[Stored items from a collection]
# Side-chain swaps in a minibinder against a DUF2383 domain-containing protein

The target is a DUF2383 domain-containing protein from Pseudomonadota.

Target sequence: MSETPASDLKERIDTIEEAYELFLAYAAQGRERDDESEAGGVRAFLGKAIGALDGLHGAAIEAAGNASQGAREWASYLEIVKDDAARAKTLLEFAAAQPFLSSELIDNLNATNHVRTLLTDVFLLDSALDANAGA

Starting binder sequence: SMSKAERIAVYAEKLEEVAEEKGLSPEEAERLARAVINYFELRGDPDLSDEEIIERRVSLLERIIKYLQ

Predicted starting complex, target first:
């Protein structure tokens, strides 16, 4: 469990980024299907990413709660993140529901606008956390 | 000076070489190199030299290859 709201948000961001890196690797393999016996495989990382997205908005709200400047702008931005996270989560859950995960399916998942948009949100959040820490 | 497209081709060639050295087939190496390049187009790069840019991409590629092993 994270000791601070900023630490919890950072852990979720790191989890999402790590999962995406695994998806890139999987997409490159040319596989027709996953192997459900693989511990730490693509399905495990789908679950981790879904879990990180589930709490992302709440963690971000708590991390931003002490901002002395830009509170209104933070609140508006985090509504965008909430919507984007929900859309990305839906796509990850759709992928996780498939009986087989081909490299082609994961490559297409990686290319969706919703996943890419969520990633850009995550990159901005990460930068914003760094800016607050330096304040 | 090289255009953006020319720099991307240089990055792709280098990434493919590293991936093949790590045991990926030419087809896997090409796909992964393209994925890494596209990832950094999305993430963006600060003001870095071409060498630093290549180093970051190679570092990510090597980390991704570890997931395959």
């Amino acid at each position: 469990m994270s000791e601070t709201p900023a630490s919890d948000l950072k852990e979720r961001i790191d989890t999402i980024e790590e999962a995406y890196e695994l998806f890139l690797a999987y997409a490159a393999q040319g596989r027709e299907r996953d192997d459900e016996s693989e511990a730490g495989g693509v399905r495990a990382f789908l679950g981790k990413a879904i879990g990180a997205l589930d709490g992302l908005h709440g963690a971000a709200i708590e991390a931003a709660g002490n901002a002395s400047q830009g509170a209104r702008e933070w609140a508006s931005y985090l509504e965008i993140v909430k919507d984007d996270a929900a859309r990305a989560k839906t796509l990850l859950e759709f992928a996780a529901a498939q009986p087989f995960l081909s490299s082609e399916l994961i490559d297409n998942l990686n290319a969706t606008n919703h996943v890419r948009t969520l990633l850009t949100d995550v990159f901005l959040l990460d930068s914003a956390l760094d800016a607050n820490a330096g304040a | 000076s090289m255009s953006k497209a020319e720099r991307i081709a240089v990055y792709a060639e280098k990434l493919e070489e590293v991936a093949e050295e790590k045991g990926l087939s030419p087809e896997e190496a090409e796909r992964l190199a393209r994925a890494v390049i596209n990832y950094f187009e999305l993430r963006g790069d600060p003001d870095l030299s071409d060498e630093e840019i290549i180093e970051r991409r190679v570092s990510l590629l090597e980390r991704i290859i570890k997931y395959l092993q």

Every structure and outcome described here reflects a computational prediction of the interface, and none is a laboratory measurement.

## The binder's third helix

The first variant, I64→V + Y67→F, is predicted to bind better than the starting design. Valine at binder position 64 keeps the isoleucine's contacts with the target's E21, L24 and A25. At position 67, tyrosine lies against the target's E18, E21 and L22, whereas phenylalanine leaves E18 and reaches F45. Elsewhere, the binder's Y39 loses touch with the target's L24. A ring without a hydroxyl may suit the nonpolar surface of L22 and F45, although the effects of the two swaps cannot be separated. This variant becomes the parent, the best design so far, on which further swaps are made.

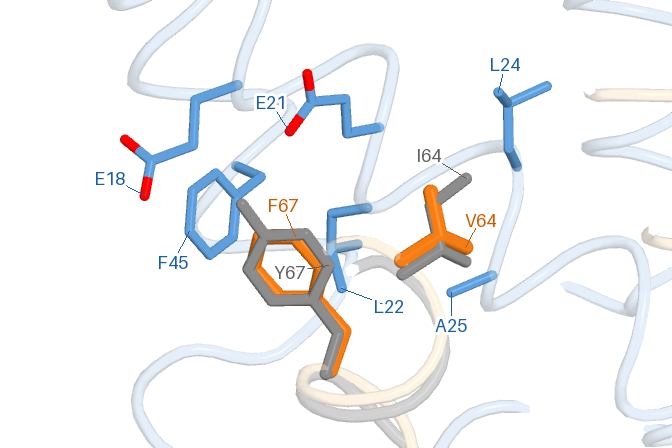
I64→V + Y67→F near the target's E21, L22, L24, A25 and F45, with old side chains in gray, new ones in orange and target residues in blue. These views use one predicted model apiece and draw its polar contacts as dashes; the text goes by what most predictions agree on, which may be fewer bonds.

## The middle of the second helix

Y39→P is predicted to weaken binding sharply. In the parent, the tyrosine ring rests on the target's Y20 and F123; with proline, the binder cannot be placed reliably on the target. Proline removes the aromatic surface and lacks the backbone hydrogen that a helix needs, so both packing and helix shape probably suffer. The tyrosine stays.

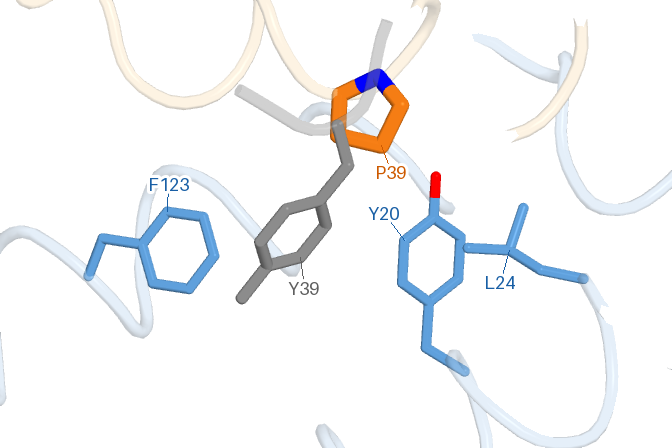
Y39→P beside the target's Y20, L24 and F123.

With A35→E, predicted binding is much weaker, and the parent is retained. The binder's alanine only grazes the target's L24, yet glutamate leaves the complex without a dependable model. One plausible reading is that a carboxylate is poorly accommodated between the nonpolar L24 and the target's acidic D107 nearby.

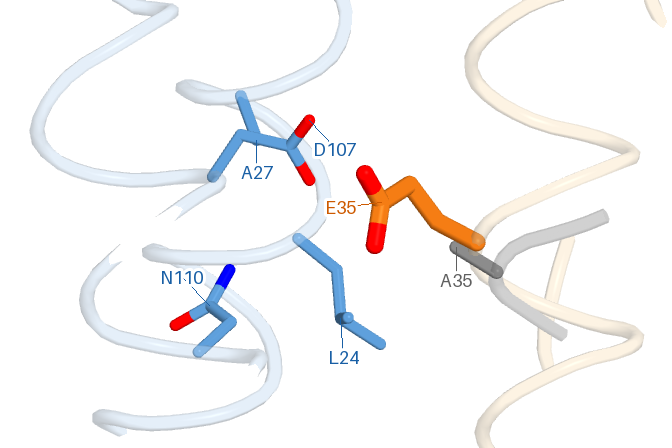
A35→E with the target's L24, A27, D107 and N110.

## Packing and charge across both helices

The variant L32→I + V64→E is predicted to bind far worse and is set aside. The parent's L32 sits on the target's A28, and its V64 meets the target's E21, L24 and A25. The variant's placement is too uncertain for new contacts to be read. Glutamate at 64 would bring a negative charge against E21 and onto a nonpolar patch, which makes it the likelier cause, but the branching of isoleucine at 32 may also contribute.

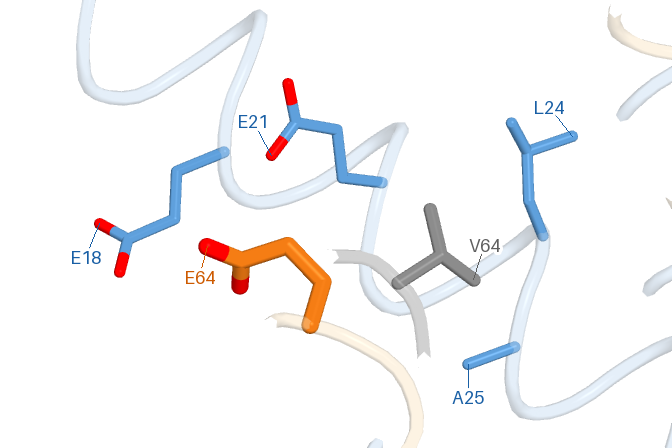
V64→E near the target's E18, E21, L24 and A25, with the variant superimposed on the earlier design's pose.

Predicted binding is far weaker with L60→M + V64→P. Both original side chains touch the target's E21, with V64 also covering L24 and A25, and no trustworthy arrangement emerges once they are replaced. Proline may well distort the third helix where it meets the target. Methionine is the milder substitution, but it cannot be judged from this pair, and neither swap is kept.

_Action item_.
Repeat the data exactly, excluding the pictures.

_Reply to the task_.
# Side-chain swaps in a minibinder against a DUF2383 domain-containing protein

The target is a DUF2383 domain-containing protein from Pseudomonadota.

Target sequence: MSETPASDLKERIDTIEEAYELFLAYAAQGRERDDESEAGGVRAFLGKAIGALDGLHGAAIEAAGNASQGAREWASYLEIVKDDAARAKTLLEFAAAQPFLSSELIDNLNATNHVRTLLTDVFLLDSALDANAGA

Starting binder sequence: SMSKAERIAVYAEKLEEVAEEKGLSPEEAERLARAVINYFELRGDPDLSDEEIIERRVSLLERIIKYLQ

Predicted starting complex, target first:
């Protein structure tokens, strides 16, 4: 469990980024299907990413709660993140529901606008956390 | 000076070489190199030299290859 709201948000961001890196690797393999016996495989990382997205908005709200400047702008931005996270989560859950995960399916998942948009949100959040820490 | 497209081709060639050295087939190496390049187009790069840019991409590629092993 994270000791601070900023630490919890950072852990979720790191989890999402790590999962995406695994998806890139999987997409490159040319596989027709996953192997459900693989511990730490693509399905495990789908679950981790879904879990990180589930709490992302709440963690971000708590991390931003002490901002002395830009509170209104933070609140508006985090509504965008909430919507984007929900859309990305839906796509990850759709992928996780498939009986087989081909490299082609994961490559297409990686290319969706919703996943890419969520990633850009995550990159901005990460930068914003760094800016607050330096304040 | 090289255009953006020319720099991307240089990055792709280098990434493919590293991936093949790590045991990926030419087809896997090409796909992964393209994925890494596209990832950094999305993430963006600060003001870095071409060498630093290549180093970051190679570092990510090597980390991704570890997931395959």
């Amino acid at each position: 469990m994270s000791e601070t709201p900023a630490s919890d948000l950072k852990e979720r961001i790191d989890t999402i980024e790590e999962a995406y890196e695994l998806f890139l690797a999987y997409a490159a393999q040319g596989r027709e299907r996953d192997d459900e016996s693989e511990a730490g495989g693509v399905r495990a990382f789908l679950g981790k990413a879904i879990g990180a997205l589930d709490g992302l908005h709440g963690a971000a709200i708590e991390a931003a709660g002490n901002a002395s400047q830009g509170a209104r702008e933070w609140a508006s931005y985090l509504e965008i993140v909430k919507d984007d996270a929900a859309r990305a989560k839906t796509l990850l859950e759709f992928a996780a529901a498939q009986p087989f995960l081909s490299s082609e399916l994961i490559d297409n998942l990686n290319a969706t606008n919703h996943v890419r948009t969520l990633l850009t949100d995550v990159f901005l959040l990460d930068s914003a956390l760094d800016a607050n820490a330096g304040a | 000076s090289m255009s953006k497209a020319e720099r991307i081709a240089v990055y792709a060639e280098k990434l493919e070489e590293v991936a093949e050295e790590k045991g990926l087939s030419p087809e896997e190496a090409e796909r992964l190199a393209r994925a890494v390049i596209n990832y950094f187009e999305l993430r963006g790069d600060p003001d870095l030299s071409d060498e630093e840019i290549i180093e970051r991409r190679v570092s990510l590629l090597e980390r991704i290859i570890k997931y395959l092993q």

Every structure and outcome described here reflects a computational prediction of the interface, and none is a laboratory measurement.

## The binder's third helix

The first variant, I64→V + Y67→F, is predicted to bind better than the starting design. Valine at binder position 64 keeps the isoleucine's contacts with the target's E21, L24 and A25. At position 67, tyrosine lies against the target's E18, E21 and L22, whereas phenylalanine leaves E18 and reaches F45. Elsewhere, the binder's Y39 loses touch with the target's L24. A ring without a hydroxyl may suit the nonpolar surface of L22 and F45, although the effects of the two swaps cannot be separated. This variant becomes the parent, the best design so far, on which further swaps are made.

I64→V + Y67→F near the target's E21, L22, L24, A25 and F45, with old side chains in gray, new ones in orange and target residues in blue. These views use one predicted model apiece and draw its polar contacts as dashes; the text goes by what most predictions agree on, which may be fewer bonds.

## The middle of the second helix

Y39→P is predicted to weaken binding sharply. In the parent, the tyrosine ring rests on the target's Y20 and F123; with proline, the binder cannot be placed reliably on the target. Proline removes the aromatic surface and lacks the backbone hydrogen that a helix needs, so both packing and helix shape probably suffer. The tyrosine stays.

Y39→P beside the target's Y20, L24 and F123.

With A35→E, predicted binding is much weaker, and the parent is retained. The binder's alanine only grazes the target's L24, yet glutamate leaves the complex without a dependable model. One plausible reading is that a carboxylate is poorly accommodated between the nonpolar L24 and the target's acidic D107 nearby.

A35→E with the target's L24, A27, D107 and N110.

## Packing and charge across both helices

The variant L32→I + V64→E is predicted to bind far worse and is set aside. The parent's L32 sits on the target's A28, and its V64 meets the target's E21, L24 and A25. The variant's placement is too uncertain for new contacts to be read. Glutamate at 64 would bring a negative charge against E21 and onto a nonpolar patch, which makes it the likelier cause, but the branching of isoleucine at 32 may also contribute.

V64→E near the target's E18, E21, L24 and A25, with the variant superimposed on the earlier design's pose.

Predicted binding is far weaker with L60→M + V64→P. Both original side chains touch the target's E21, with V64 also covering L24 and A25, and no trustworthy arrangement emerges once they are replaced. Proline may well distort the third helix where it meets the target. Methionine is the milder substitution, but it cannot be judged from this pair, and neither swap is kept.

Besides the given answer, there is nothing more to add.